[Data excerpts]
━━━━

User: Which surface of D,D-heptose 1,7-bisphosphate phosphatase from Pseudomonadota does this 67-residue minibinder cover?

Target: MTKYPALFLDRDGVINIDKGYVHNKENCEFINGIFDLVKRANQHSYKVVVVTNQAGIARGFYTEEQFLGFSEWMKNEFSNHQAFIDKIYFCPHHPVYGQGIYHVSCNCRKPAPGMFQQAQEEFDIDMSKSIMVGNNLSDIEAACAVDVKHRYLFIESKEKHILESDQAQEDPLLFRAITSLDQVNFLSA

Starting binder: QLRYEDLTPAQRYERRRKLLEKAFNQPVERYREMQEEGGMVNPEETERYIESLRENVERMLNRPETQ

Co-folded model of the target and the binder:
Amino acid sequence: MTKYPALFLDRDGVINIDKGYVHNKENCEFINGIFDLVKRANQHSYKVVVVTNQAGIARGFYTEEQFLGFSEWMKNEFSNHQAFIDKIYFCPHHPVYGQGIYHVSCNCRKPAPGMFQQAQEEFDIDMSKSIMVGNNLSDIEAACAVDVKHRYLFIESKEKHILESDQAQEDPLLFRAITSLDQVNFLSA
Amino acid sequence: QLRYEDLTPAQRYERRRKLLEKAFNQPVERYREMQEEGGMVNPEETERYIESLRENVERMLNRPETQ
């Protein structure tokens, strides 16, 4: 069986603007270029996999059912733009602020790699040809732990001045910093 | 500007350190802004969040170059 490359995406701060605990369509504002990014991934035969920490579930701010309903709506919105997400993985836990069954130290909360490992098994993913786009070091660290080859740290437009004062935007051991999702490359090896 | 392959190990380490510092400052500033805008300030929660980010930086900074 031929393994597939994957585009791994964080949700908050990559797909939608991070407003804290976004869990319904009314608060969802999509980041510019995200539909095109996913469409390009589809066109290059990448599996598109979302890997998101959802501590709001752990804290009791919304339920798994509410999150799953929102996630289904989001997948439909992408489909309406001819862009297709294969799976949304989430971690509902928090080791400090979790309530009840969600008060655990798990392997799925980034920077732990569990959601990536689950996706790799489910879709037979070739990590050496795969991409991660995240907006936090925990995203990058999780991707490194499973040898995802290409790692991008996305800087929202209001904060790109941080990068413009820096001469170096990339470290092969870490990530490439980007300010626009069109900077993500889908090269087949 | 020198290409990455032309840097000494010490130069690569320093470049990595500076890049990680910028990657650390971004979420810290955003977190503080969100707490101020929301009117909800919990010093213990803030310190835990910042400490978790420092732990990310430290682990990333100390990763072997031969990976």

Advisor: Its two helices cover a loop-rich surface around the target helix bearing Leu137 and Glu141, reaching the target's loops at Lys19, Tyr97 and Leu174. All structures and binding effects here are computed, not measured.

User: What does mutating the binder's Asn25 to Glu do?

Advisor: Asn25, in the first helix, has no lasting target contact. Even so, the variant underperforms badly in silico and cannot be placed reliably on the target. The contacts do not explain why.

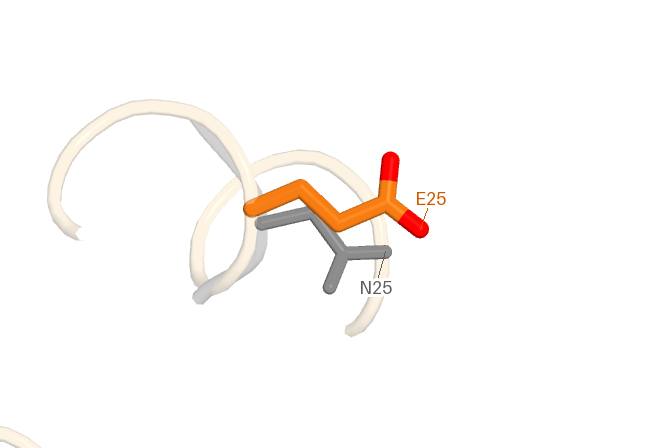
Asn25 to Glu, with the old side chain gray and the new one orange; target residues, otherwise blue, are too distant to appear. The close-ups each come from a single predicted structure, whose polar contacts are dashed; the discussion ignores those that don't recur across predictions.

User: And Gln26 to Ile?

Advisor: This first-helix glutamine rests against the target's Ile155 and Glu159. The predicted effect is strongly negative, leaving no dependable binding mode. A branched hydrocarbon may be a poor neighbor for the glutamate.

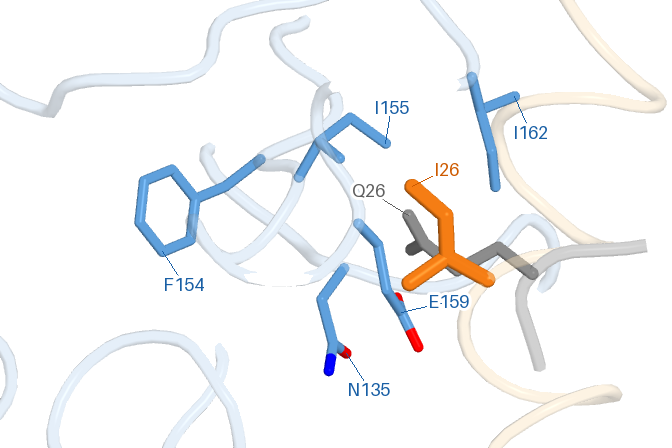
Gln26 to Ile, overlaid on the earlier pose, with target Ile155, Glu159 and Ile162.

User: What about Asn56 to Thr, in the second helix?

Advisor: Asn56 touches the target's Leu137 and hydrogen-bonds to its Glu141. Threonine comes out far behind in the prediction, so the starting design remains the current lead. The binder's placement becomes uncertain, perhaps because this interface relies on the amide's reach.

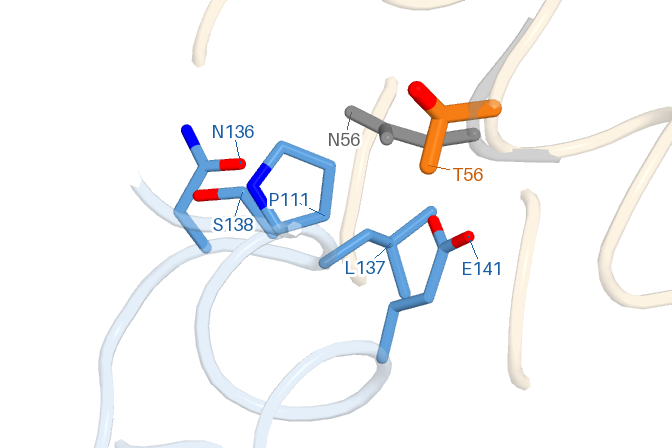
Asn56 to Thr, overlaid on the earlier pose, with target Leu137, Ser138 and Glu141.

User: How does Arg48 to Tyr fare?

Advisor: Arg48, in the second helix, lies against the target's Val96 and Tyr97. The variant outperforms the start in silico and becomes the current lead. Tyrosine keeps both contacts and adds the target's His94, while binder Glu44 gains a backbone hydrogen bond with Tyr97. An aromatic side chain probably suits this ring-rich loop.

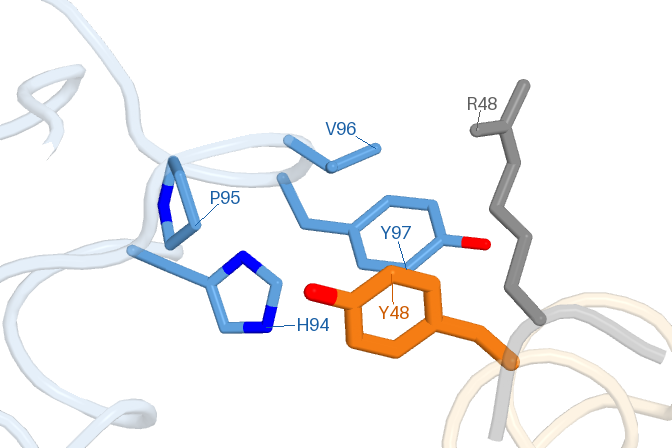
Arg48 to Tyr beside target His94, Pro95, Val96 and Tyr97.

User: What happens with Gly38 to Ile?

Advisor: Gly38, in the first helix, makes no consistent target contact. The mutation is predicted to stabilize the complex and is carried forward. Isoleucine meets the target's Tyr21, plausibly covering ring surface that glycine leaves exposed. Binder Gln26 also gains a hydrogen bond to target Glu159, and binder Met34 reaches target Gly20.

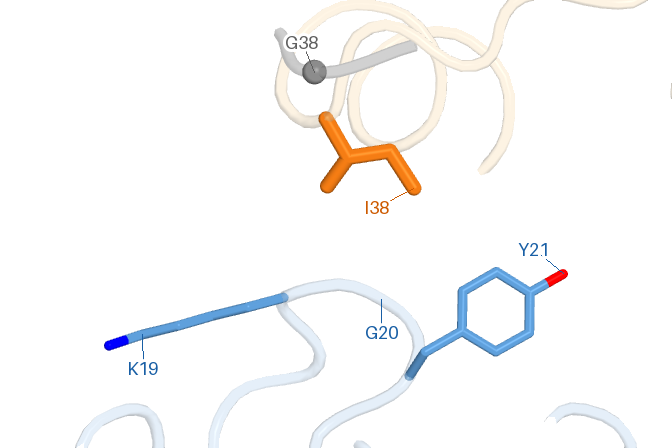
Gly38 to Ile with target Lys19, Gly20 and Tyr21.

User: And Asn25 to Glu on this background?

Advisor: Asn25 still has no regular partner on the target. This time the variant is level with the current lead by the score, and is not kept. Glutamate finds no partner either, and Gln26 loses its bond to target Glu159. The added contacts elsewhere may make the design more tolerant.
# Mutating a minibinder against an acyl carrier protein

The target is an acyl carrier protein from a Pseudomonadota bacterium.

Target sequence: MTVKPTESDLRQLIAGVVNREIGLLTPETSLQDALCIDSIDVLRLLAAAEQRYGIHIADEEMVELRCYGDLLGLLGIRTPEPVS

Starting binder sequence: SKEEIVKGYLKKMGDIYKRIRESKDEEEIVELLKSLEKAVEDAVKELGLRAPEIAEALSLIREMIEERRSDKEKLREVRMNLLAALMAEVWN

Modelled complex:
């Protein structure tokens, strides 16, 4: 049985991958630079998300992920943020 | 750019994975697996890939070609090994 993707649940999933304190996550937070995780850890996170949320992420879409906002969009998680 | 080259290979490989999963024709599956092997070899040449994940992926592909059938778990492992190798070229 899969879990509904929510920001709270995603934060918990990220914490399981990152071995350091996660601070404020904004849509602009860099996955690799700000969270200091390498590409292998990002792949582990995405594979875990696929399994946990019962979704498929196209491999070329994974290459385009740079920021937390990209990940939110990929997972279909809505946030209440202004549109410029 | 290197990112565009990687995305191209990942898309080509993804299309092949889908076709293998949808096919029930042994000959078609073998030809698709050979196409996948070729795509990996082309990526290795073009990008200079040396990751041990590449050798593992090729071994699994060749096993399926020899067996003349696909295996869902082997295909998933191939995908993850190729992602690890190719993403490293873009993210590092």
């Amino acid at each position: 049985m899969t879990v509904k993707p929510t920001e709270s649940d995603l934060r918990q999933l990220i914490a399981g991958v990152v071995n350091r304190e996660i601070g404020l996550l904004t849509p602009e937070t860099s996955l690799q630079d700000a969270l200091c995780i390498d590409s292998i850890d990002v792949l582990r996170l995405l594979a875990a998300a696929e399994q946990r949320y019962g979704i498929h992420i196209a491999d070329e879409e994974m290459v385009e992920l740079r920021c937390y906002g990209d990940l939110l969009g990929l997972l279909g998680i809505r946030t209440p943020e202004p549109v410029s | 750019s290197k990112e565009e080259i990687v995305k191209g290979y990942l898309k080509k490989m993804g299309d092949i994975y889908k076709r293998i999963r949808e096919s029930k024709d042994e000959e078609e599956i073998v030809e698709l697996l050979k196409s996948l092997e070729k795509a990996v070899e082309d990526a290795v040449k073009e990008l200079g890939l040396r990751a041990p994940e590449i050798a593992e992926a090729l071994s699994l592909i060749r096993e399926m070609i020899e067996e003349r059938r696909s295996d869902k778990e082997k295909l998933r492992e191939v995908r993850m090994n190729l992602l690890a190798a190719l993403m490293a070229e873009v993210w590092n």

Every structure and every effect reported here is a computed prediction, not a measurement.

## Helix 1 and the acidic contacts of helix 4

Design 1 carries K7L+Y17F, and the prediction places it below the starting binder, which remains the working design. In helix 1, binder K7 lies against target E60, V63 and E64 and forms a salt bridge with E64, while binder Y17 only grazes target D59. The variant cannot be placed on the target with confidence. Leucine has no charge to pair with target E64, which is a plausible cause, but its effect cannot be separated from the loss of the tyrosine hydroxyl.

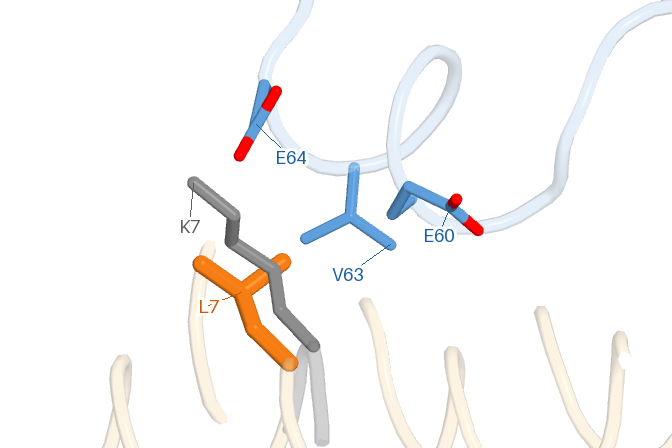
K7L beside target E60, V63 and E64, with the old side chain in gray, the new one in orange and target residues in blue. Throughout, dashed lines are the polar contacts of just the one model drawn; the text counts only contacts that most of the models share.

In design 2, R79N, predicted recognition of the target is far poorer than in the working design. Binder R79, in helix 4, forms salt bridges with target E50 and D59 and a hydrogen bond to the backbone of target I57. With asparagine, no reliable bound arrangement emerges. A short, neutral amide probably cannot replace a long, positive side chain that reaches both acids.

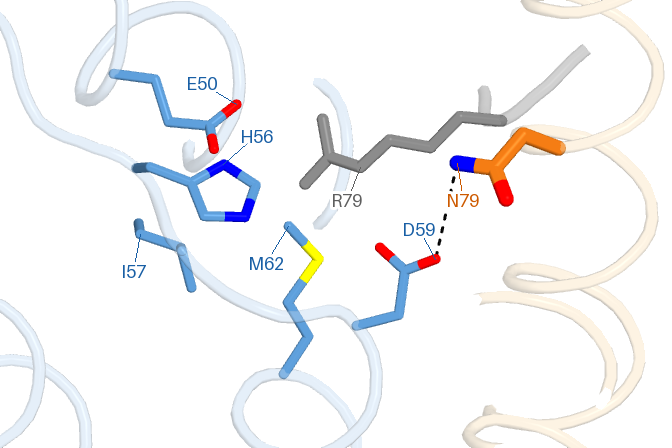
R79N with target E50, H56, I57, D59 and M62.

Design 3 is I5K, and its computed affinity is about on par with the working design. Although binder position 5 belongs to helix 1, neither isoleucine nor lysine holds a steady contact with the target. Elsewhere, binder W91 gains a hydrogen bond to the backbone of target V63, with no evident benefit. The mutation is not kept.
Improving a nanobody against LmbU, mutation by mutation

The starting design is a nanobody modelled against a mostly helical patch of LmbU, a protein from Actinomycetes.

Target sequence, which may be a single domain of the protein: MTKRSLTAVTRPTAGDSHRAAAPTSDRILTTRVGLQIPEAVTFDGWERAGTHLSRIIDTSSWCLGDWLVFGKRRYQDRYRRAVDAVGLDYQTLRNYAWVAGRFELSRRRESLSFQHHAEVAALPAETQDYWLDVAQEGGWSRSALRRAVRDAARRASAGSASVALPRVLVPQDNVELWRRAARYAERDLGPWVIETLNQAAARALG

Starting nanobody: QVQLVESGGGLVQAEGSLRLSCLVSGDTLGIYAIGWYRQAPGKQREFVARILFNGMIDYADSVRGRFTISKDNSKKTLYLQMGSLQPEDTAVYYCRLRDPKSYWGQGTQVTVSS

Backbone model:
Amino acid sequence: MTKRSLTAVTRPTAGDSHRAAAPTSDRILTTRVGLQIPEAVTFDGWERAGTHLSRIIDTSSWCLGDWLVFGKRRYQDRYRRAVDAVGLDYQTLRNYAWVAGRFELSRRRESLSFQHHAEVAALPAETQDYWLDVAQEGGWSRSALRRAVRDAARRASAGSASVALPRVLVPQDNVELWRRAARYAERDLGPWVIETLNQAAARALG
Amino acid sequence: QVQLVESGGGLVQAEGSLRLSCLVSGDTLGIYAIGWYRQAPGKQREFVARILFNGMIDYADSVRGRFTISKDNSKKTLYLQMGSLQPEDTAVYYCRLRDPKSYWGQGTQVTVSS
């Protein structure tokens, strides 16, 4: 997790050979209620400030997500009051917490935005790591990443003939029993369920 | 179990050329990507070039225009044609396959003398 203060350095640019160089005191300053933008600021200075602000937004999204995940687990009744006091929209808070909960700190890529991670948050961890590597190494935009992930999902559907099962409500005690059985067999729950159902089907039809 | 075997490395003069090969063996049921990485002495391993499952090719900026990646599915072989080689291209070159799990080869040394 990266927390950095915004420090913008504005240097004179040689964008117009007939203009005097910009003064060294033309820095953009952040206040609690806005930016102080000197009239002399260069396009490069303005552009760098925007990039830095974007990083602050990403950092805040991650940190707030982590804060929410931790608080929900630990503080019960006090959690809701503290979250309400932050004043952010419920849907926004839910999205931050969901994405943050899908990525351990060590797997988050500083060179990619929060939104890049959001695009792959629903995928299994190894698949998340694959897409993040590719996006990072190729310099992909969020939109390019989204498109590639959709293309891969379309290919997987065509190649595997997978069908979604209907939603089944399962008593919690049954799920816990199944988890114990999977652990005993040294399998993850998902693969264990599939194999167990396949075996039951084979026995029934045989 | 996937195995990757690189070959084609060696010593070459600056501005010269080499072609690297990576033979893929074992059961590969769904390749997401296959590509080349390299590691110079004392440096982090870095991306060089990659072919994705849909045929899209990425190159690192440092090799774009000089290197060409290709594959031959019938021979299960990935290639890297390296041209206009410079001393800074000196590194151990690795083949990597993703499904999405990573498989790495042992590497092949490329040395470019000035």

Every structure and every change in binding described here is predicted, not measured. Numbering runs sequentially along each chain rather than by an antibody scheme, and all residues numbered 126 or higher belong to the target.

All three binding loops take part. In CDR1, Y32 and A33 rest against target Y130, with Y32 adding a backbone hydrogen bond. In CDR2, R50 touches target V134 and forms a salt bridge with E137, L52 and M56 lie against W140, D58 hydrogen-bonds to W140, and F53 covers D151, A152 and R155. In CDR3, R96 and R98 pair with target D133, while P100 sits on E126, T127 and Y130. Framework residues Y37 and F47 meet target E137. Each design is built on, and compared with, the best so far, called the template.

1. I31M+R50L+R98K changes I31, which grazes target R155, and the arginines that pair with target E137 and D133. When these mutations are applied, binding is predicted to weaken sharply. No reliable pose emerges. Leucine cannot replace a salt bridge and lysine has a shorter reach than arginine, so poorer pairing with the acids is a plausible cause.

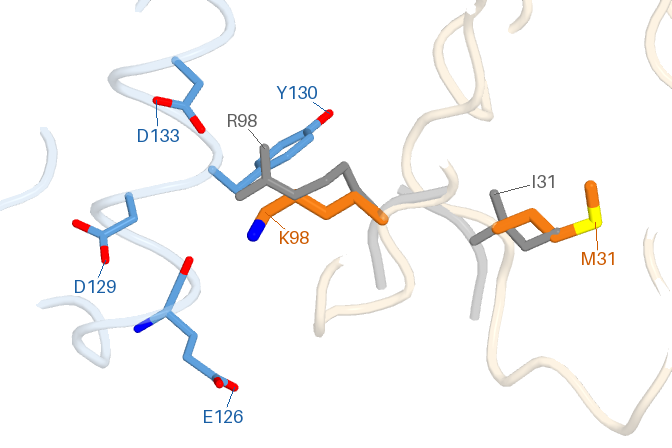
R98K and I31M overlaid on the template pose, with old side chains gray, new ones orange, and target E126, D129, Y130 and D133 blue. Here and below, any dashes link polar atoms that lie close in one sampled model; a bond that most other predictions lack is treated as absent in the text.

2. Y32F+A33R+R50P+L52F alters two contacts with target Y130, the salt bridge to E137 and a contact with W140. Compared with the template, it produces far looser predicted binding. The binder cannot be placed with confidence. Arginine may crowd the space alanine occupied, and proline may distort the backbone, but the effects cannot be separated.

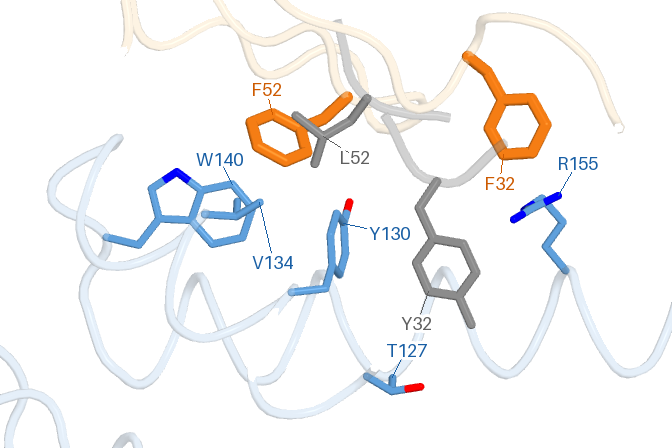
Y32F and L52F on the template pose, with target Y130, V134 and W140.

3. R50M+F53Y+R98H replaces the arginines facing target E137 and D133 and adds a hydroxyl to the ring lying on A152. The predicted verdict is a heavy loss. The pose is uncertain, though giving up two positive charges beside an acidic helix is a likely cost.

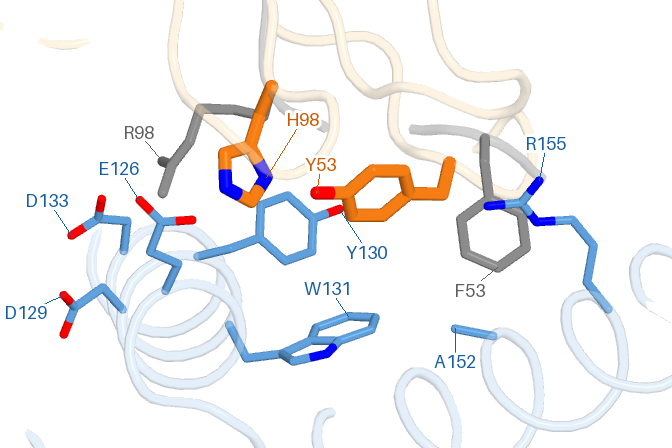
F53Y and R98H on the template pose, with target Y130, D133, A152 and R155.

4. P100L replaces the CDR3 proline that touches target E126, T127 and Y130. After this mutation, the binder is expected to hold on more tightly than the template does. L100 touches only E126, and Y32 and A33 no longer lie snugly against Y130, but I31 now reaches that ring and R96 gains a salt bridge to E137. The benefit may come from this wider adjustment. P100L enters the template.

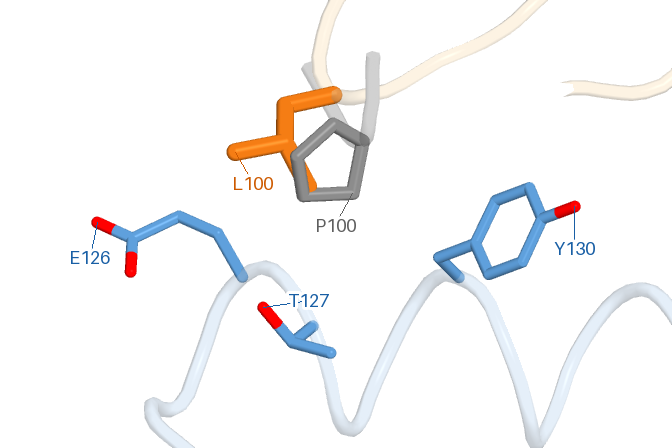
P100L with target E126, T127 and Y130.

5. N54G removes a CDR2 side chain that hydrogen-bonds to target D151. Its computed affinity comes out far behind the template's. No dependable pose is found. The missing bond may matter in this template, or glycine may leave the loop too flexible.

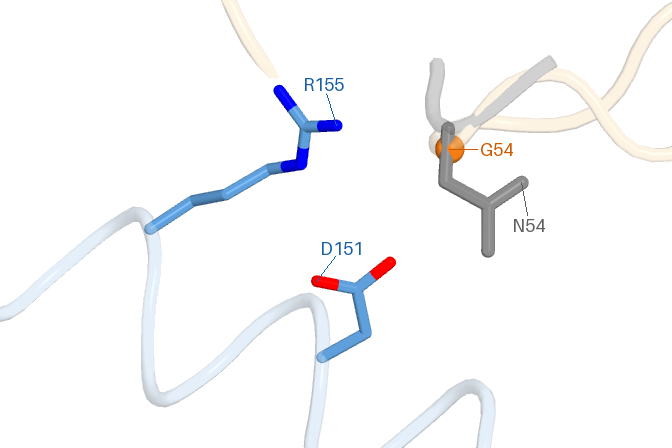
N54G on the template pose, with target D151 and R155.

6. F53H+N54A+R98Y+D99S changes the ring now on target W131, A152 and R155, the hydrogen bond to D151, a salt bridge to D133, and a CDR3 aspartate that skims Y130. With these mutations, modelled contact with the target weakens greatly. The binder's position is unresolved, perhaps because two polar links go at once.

━━━━

Within these entries, output exactly the lines starting at the one with "Advisor: Arg48, in" and finishing at the one with "Advisor: Gly38, in". Leave pictures out of the output.

• _Completed exercise_:
Advisor: Arg48, in the second helix, lies against the target's Val96 and Tyr97. The variant outperforms the start in silico and becomes the current lead. Tyrosine keeps both contacts and adds the target's His94, while binder Glu44 gains a backbone hydrogen bond with Tyr97. An aromatic side chain probably suits this ring-rich loop.

Arg48 to Tyr beside target His94, Pro95, Val96 and Tyr97.

User: What happens with Gly38 to Ile?

Advisor: Gly38, in the first helix, makes no consistent target contact. The mutation is predicted to stabilize the complex and is carried forward. Isoleucine meets the target's Tyr21, plausibly covering ring surface that glycine leaves exposed. Binder Gln26 also gains a hydrogen bond to target Glu159, and binder Met34 reaches target Gly20.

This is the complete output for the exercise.